11 3月 2012

ONE YEAR LATER


After the farewell party.
On 11th March at Mcdonald's in London

やっぱり、寝ぼけまなこでBBCを見たときの衝撃は、一年経ってもどう表現すればいいか分からないままです。どんなに衛星放送にかじりついても、どんなに友達と情報収集に躍起になっても、いくら手を伸ばしたところで画面の向こうに行けないことが虚しかった。というか怖かった。自分の無力さはわかっちゃいたけど、実際に、ほんとうになにもできない。メールが届かないんだもん、「がんばって」すらいえなかったよ。ただただ傍観して、幼稚園児のときみたいなお祈りするだけ。
空席ばかりの帰りのフライト、動かなかった成田エクスプレス、バスからおりたときの新宿の薄暗さ、下を向いてる道行く人たち、ヨーグルトが一人一個しか買えないスーパー。よく知ってるはずなのに、知らない街に帰ってきたみたいだった。

思い返せばそんな状況だったから、「あの震災から学んだこと~」なんて結果論でかつ、綺麗事でしかないのだけれど、いま考えれば、この一年で“「またね」の「また」なんてどこにもない”ってことの意味を自分なりに消化したんだと思う。だからどうしなきゃいけないのか。それに気づいたらするべきことは単純明快だったけどね。
まっさきに思い浮かんだのは小学校2年生の教科書に載ってたハンス=ウイルヘルムの「ずうっと、ずっと、大すきだよ」。 「僕」みたいに、好きなときに好きってきちんと言葉にすること。後悔しないための予防線でしかないのかもしれないけれど、私はいまこう思ってるんだよってきちんと伝えていくこと。

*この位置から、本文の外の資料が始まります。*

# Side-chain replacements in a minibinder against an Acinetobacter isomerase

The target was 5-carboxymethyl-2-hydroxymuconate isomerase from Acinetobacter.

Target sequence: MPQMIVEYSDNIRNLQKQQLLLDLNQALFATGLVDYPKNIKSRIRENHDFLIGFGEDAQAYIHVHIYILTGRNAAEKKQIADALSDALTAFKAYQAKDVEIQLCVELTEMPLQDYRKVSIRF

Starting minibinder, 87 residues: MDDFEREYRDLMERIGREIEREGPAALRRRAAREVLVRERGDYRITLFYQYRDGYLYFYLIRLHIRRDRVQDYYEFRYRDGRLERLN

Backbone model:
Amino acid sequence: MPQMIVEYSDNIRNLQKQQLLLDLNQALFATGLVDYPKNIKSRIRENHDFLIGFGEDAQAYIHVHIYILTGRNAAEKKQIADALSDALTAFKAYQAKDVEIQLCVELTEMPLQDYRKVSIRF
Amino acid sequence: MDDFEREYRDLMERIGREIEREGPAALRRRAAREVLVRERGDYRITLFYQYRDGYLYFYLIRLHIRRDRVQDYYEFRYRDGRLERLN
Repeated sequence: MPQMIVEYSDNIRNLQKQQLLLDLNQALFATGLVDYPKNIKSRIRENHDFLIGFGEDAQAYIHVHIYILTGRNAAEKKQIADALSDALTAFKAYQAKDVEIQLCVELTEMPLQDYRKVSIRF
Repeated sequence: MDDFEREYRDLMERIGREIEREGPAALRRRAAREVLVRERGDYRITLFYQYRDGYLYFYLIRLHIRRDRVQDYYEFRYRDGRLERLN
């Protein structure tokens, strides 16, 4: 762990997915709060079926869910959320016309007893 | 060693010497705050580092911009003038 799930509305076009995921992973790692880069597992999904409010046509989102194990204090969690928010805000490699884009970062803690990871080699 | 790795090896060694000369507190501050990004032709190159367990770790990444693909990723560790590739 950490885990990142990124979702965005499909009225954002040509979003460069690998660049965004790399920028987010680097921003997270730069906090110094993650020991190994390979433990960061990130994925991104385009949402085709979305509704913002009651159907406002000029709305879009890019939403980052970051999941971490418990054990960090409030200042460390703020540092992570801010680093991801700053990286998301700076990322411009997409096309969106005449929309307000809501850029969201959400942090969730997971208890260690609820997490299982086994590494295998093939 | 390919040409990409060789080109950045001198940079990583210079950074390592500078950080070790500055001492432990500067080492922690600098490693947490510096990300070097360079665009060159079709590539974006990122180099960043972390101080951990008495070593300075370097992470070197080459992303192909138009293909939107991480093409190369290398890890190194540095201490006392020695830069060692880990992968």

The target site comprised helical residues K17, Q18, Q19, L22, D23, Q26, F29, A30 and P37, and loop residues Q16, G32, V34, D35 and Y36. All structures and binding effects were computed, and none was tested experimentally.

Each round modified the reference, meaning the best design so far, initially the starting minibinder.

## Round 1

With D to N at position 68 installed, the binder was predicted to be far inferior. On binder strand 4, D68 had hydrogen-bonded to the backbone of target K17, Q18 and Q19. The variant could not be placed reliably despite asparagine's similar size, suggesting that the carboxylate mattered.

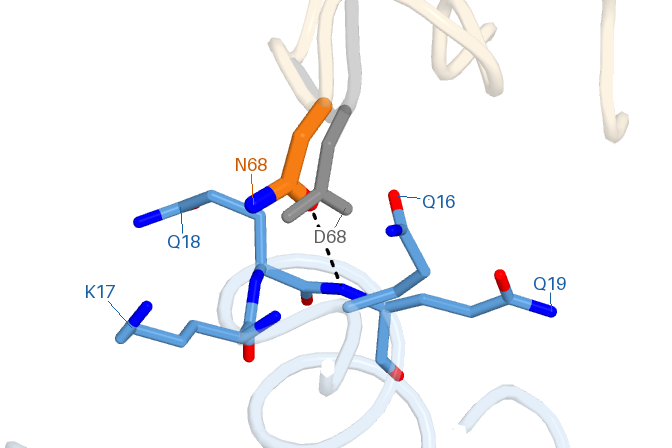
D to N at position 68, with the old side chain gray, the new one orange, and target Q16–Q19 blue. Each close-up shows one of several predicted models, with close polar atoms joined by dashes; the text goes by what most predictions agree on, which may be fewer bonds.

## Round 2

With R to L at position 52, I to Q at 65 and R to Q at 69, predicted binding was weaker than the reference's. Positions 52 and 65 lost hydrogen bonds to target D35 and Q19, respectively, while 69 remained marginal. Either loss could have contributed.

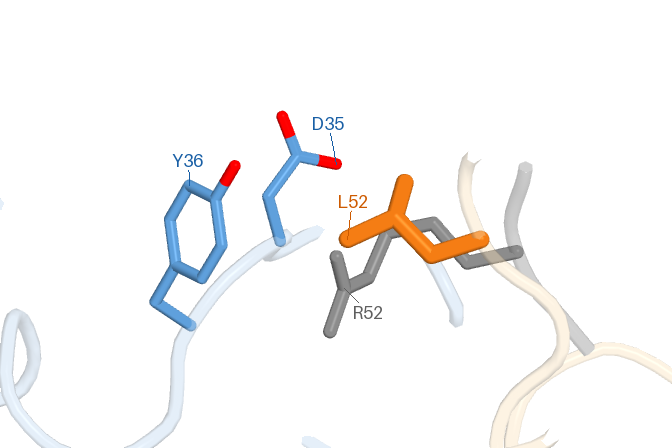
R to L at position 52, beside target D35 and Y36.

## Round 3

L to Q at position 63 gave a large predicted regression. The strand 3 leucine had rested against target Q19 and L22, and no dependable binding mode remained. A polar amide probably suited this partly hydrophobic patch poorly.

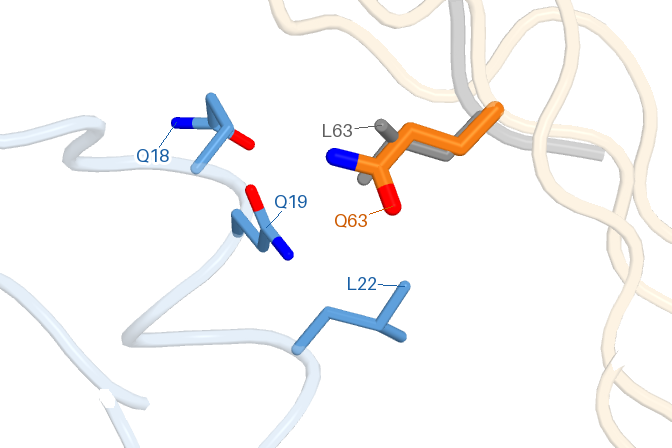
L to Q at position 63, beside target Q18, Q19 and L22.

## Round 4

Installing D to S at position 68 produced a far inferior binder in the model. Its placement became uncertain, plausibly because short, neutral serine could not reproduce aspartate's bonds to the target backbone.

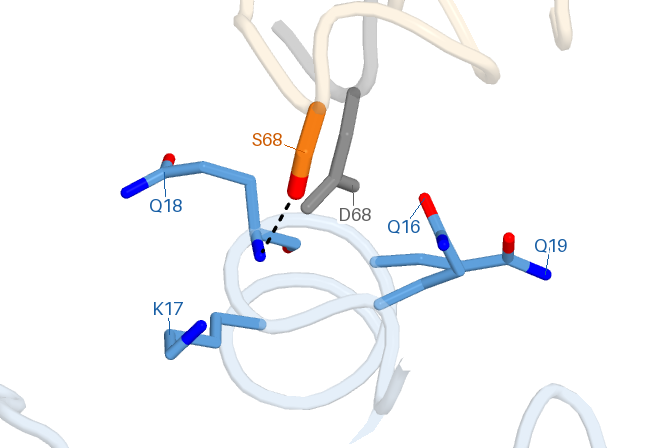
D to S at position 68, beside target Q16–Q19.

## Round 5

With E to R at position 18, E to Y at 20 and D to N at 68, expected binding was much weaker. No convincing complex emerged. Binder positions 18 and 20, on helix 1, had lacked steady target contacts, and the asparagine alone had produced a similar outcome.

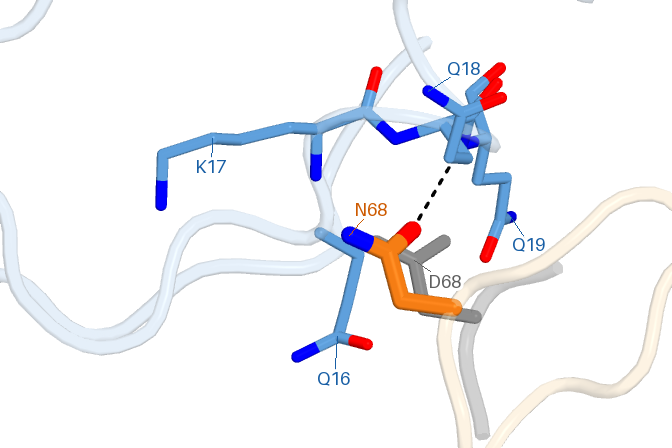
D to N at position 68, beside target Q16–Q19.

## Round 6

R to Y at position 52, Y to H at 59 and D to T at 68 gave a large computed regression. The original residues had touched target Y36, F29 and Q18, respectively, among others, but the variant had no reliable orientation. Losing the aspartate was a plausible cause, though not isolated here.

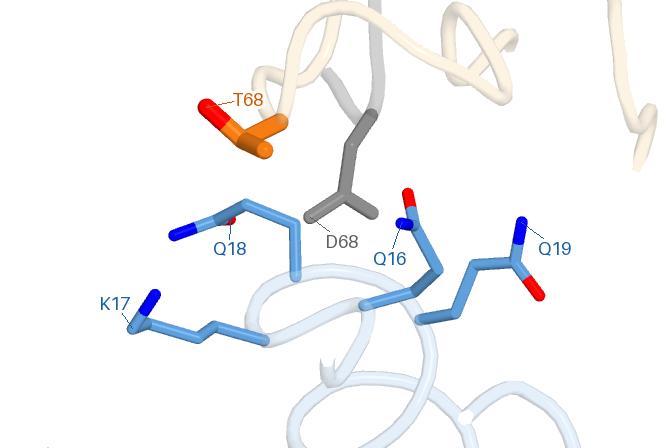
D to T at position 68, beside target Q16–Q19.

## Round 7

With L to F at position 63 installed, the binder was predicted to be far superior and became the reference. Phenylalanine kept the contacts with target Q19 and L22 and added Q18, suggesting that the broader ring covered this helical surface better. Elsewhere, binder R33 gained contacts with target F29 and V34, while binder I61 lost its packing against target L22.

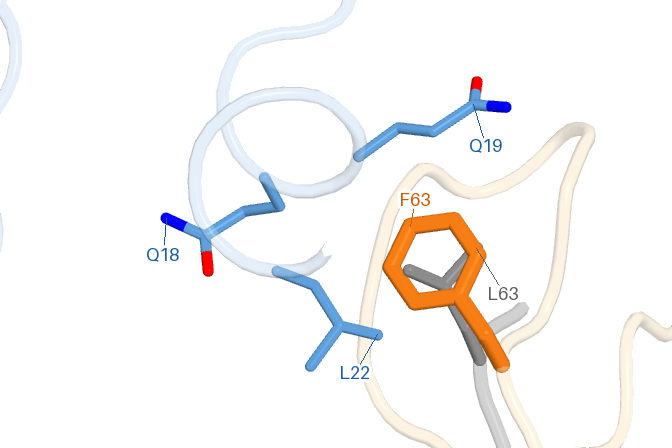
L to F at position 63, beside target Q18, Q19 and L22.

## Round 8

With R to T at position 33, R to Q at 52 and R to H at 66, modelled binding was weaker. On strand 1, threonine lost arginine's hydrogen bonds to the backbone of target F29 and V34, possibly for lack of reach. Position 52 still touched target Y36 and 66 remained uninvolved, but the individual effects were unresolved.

人と話してて、目を見て話せると、それだけで、あぁ幸せだなって思う。笑ってくれてると更にうれしい。なんであんなに嬉しいのかな、純粋にもっとみせてっていいたくなる。きちんと反応が返ってくるのもうれしい。相手もそう思ってくれてるといいなって思う。そんなサイクルのくりかえし。
逆もまたしかり。言葉にして文字にして人から伝えられると、ひっかかってた不安もあっという間にどっか吹っ飛んでく。本当にスーって跡形もなくどっかに消えてっちゃう。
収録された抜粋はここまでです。